InfoEkonomi.ID – Menteri Kelautan dan Perikanan, Sakti Wahyu Trenggono, mengumumkan potensi besar ikan jade perch sebagai komoditas budidaya baru di Indonesia. Ikan air tawar yang berasal dari Queensland, Australia ini menawarkan nilai ekonomi yang tinggi di pasar global dan memiliki kandungan gizi yang sangat baik.
Melansir liputan6.com, Dalam acara santap siang bersama para stakeholder di Kantor Kementerian Kelautan dan Perikanan pada Kamis (3/10), Trenggono menjelaskan, “Ikan ini bisa hidup di wilayah tropis, sesuai dengan kondisi geografis Indonesia. Nilai ekonominya di pasar cukup tinggi, dan sangat potensial dikembangkan di Indonesia.”
Menteri Trenggono berharap kesuksesan budidaya udang vaname di Indonesia dapat diulang dengan ikan jade perch, yang juga berpotensi menjadi komoditas unggulan. “Kalau kita konsisten terhadap satu produk, fokus, pasti kita bisa berhasil,” tambahnya.
Ikan jade perch, yang memiliki nama latin Scortum Barcoo, diperkirakan bernilai antara USD 15 hingga 22 per kilogram di pasar internasional. Ketika dihidangkan sebagai hidangan, harganya dapat melambung hingga Rp 1,2 juta per porsi. Peluang pengembangan budidaya ikan ini didukung oleh lahan budidaya yang luas di berbagai wilayah Indonesia.
Bobby Ida, seorang health educator yang hadir dalam acara tersebut, mengungkapkan bahwa ikan jade perch kaya akan omega 3, bahkan lebih tinggi dibandingkan salmon, sehingga bermanfaat untuk kesehatan, termasuk mencegah kolesterol dan stroke.
Data menunjukkan ikan ini toleran terhadap salinitas hingga 10 ppt dan dapat tumbuh hingga berat 800 gram dalam waktu tujuh bulan dari benih.
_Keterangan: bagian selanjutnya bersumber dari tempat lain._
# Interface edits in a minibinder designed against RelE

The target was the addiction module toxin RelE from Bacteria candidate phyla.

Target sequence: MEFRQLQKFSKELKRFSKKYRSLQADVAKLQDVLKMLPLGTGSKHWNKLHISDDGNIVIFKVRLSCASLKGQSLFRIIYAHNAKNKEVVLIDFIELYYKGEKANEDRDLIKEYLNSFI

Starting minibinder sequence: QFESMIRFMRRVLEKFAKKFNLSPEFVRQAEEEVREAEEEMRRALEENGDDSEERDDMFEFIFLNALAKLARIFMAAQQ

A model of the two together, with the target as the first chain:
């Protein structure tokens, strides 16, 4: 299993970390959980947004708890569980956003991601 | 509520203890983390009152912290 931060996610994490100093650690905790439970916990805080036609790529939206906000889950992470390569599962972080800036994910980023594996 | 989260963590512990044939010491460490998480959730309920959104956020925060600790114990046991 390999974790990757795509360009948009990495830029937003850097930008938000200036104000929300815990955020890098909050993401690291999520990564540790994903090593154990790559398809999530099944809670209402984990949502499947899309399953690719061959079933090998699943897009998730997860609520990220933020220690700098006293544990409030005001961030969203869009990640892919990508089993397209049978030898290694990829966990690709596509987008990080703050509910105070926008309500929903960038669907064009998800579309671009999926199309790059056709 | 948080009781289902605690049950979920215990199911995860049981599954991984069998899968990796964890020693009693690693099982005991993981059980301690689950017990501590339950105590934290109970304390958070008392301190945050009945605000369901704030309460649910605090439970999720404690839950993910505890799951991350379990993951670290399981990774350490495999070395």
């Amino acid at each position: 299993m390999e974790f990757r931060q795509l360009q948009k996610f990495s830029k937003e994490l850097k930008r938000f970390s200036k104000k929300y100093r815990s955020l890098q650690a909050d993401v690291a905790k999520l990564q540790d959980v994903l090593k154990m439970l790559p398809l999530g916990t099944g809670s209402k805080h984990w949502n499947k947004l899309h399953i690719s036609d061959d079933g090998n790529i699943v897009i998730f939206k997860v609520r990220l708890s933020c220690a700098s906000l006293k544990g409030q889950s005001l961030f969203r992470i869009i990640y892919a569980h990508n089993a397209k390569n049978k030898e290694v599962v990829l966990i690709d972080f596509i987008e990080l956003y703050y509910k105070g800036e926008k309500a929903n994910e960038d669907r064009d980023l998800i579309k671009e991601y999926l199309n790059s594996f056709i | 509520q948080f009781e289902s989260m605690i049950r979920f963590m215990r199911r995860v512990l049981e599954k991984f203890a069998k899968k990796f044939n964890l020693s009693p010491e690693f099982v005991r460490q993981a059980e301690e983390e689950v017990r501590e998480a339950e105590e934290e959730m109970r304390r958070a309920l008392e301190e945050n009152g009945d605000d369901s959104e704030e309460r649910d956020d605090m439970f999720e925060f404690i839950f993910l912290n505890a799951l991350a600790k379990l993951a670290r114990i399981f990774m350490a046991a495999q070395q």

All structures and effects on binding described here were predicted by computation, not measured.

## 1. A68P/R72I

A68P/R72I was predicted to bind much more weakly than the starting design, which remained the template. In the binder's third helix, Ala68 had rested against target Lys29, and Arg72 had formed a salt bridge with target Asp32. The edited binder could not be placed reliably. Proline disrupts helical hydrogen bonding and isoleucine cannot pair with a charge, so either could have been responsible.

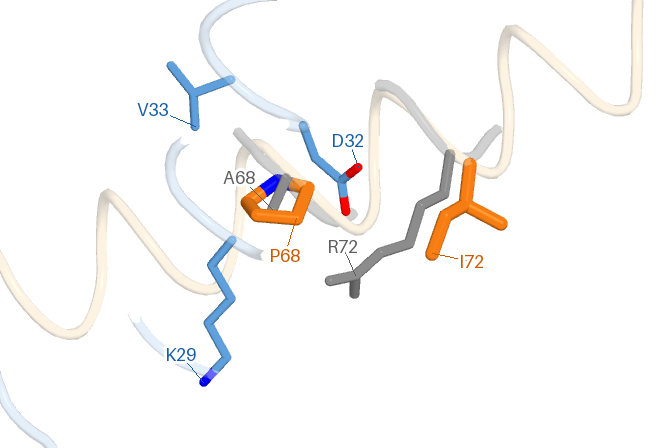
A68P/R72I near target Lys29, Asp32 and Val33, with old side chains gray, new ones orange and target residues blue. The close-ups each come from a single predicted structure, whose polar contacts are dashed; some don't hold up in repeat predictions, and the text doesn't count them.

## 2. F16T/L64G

Jade perch dapat dibudidayakan baik di kolam yang dikelola dengan baik maupun dalam sistem resirkulasi, serta dapat bertahan hidup di daerah subtropis dan tropis.
Dengan langkah ini, Menteri Trenggono berharap pengembangan budidaya ikan jade perch akan memberikan kontribusi signifikan terhadap sektor kelautan dan perikanan Indonesia.